Jueves, 28 de junio de 2012

Reflexión al evangelio del domingo trece del tiempo ordinario - b, ofrecida por el sacerdote Don Juan Manuel Pérez Piñero bajo el epígrafe "ECOS DEL DÍA DEL SEÑOR"

Domingo 13º del T. Ordinario B 

“Jamás el género humano tuvo a su disposición tantas riquezas, tantas posibilidades, tanto poder económico” nos enseña el Concilio. Sin embargo, la enfermedad, el sufrimiento y la muerte son una realidad de cada día (Cfr. G. et Sp., 4). Ante todo eso, se reacciona de diversas maneras, pero siempre con mucho dolor, mitigado por la fe, la fuerza y el consuelo de Dios, cuando se trata de creyentes. Y no falta quienes, en medio de estas circunstancias, “le echa la culpa a Dios” de cualquier mal que les suceda. Y como consecuencia, se revelan contra Dios, “se pelean con Dios”. A mí, como a cualquier cristiano, me causa perplejidad y confusión esta actitud, porque, desde pequeños, aprendimos  lo que hoy nos recuerda el Libro de la Sabiduría en la primera lectura: El drama del pecado original y de todo pecado por los que entra y se intensifica el sufrimiento, la muerte y toda su secuela de males:

“Dios no hizo la muerte ni se recrea en la destrucción de los vivientes; todo lo creó para que subsistiera…”
“Por la envidia del diablo entró la muerte en el mundo…”
“Por el pecado, la muerte” que dirá S. Pablo. (Rom 5,12).

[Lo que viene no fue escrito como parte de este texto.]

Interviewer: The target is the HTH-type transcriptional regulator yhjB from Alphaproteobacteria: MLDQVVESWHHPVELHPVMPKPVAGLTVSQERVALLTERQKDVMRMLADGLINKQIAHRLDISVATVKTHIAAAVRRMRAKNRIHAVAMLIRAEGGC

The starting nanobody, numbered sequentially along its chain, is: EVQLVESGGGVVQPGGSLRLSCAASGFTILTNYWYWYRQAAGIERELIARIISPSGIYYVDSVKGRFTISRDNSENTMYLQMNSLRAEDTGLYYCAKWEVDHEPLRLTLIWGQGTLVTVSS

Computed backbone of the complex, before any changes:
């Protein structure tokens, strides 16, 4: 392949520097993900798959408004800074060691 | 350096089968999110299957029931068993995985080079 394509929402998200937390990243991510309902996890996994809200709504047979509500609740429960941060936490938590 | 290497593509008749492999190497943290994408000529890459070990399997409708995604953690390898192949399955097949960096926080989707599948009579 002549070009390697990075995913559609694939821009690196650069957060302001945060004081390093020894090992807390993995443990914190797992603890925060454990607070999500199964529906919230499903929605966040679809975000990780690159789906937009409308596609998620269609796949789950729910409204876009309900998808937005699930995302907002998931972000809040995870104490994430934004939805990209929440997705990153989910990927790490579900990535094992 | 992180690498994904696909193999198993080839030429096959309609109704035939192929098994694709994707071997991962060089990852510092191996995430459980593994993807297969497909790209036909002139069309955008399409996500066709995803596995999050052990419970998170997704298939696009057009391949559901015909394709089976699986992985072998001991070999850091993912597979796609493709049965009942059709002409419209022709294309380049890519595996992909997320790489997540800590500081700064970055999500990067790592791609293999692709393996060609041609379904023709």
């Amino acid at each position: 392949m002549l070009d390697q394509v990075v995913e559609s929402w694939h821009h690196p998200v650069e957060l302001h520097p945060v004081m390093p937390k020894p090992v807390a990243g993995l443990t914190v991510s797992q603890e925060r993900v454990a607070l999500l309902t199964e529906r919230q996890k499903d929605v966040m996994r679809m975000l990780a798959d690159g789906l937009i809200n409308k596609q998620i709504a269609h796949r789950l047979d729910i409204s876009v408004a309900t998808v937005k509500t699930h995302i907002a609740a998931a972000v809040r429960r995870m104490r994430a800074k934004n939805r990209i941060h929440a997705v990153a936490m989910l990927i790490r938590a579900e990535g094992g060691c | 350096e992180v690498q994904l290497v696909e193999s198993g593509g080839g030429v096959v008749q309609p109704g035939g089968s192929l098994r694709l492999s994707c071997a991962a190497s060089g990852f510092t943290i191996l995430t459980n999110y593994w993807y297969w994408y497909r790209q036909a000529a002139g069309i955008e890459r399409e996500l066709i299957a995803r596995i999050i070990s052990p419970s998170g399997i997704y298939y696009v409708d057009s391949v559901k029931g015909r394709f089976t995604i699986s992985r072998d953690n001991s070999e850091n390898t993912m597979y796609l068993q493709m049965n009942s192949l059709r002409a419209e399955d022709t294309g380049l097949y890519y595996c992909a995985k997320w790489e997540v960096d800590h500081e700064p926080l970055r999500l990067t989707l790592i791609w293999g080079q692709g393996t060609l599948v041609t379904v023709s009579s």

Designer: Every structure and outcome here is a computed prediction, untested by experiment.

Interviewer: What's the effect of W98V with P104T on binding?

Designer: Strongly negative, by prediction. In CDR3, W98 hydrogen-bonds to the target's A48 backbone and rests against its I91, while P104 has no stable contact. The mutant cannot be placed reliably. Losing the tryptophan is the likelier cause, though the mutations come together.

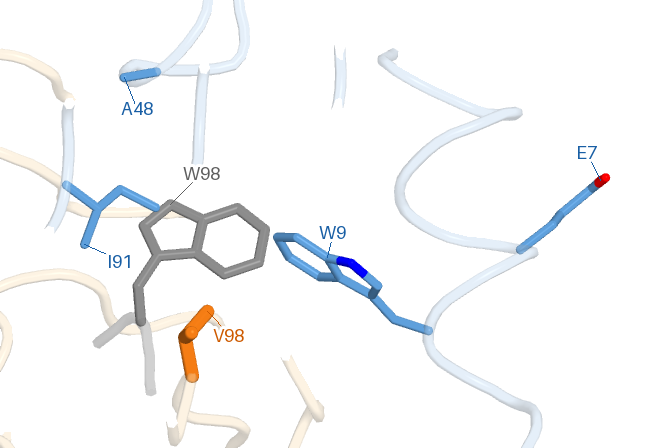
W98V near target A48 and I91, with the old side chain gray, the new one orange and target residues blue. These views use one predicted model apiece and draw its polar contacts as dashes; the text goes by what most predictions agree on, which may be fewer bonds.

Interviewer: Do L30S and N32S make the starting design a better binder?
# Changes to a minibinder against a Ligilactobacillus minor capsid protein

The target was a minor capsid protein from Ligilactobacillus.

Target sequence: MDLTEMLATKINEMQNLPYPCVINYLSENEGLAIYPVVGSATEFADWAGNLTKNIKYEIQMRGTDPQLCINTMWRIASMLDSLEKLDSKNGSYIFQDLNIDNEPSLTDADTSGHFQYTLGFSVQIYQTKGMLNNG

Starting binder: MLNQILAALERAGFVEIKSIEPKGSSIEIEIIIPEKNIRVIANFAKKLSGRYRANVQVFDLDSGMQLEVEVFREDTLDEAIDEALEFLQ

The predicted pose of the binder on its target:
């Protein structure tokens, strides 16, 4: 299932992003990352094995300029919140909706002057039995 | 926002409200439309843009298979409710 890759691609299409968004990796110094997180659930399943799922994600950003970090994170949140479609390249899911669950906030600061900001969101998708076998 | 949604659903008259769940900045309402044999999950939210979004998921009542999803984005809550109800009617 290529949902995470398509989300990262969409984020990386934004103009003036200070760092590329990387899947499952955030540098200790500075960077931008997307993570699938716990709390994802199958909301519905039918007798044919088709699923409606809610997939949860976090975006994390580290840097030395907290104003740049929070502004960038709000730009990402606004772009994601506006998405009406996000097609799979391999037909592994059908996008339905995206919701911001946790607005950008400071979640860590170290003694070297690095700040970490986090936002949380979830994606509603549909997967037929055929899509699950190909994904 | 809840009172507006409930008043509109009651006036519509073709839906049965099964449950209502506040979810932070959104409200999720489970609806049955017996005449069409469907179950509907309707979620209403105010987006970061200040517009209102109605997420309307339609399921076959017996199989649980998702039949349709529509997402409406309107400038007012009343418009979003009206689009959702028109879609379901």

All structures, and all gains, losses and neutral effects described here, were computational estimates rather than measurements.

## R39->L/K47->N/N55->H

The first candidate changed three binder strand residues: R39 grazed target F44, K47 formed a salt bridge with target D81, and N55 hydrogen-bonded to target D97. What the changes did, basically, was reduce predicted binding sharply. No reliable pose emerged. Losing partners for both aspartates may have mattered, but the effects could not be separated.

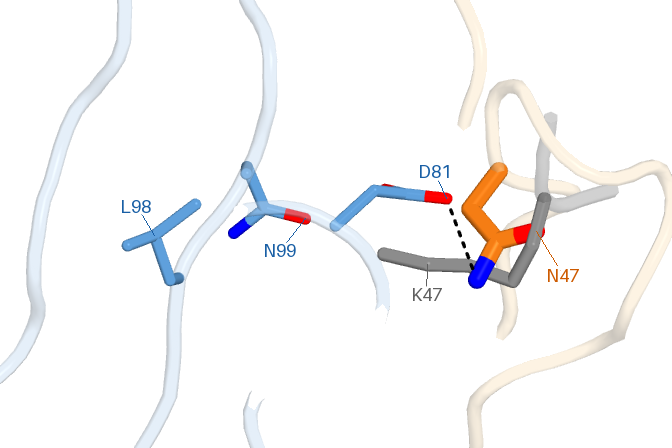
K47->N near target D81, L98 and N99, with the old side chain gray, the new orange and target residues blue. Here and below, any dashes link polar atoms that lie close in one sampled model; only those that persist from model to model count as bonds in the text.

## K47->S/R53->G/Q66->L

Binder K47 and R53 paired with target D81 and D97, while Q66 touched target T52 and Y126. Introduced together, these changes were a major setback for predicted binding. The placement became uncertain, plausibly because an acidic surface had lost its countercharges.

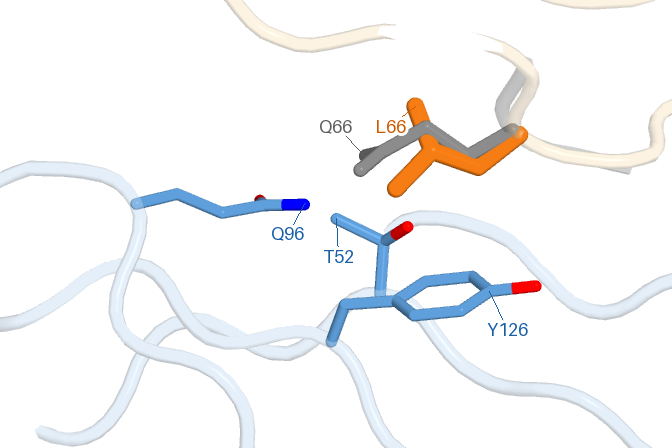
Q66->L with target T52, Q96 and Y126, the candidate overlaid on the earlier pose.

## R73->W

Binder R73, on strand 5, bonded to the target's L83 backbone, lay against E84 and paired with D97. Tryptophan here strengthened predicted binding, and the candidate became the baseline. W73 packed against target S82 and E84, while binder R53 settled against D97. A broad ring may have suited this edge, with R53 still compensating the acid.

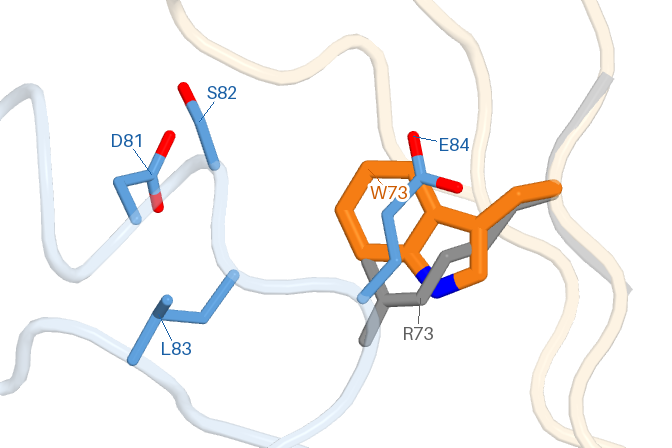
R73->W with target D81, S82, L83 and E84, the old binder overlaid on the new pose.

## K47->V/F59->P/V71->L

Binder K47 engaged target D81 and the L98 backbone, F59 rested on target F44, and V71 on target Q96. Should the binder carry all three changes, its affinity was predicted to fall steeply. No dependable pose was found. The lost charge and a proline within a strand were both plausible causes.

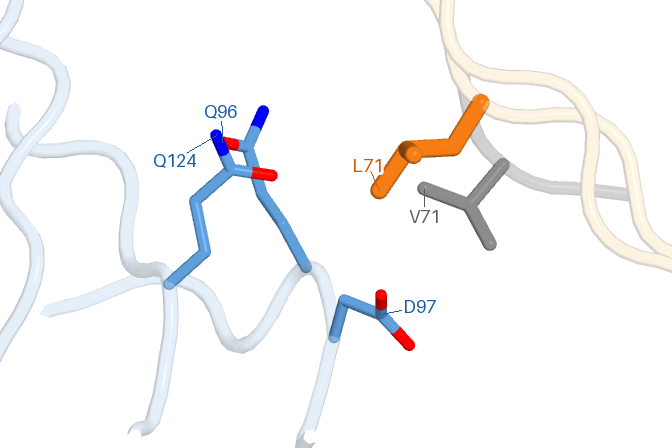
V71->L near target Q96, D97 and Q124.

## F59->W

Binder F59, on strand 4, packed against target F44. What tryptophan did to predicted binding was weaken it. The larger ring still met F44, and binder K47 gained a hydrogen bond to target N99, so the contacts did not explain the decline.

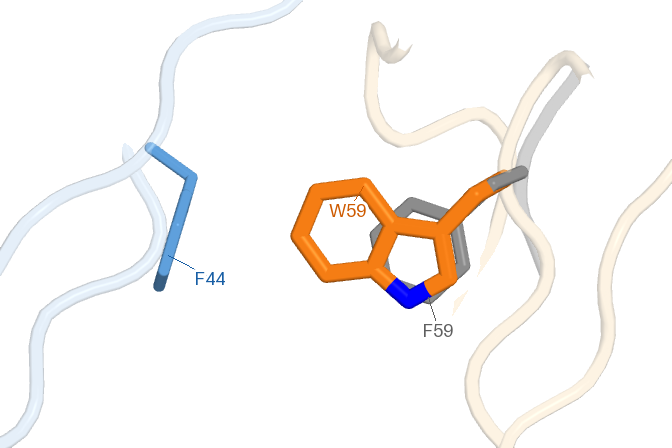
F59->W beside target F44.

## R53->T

Es la consecuencia de la falta de formación cristiana, que  ha hecho que el Papa Benedicto XVI hable de “analfabetismo religioso”. ¡Qué peligroso es todo eso! Una lectura equivocada de la realidad y, particularmente, de los Libros Sagrados, puede llevar al hombre y a la sociedad a las peores conclusiones, como nos recuerda la Historia. Por todo eso, cuando Dios se hace hombre nos da la impresión que donde está Él no puede haber enfermedad, ni muerte, ni mal alguno. De esta manera, nos revela el rostro de Dios, que es el amigo de la vida, la fuente de la vida,  el Dios de la vida… Por eso Marta le dice con ocasión de la muerte de su hermano: “Si hubieras estado aquí no hubiera muerto mi hermano…” (Jn 11,21).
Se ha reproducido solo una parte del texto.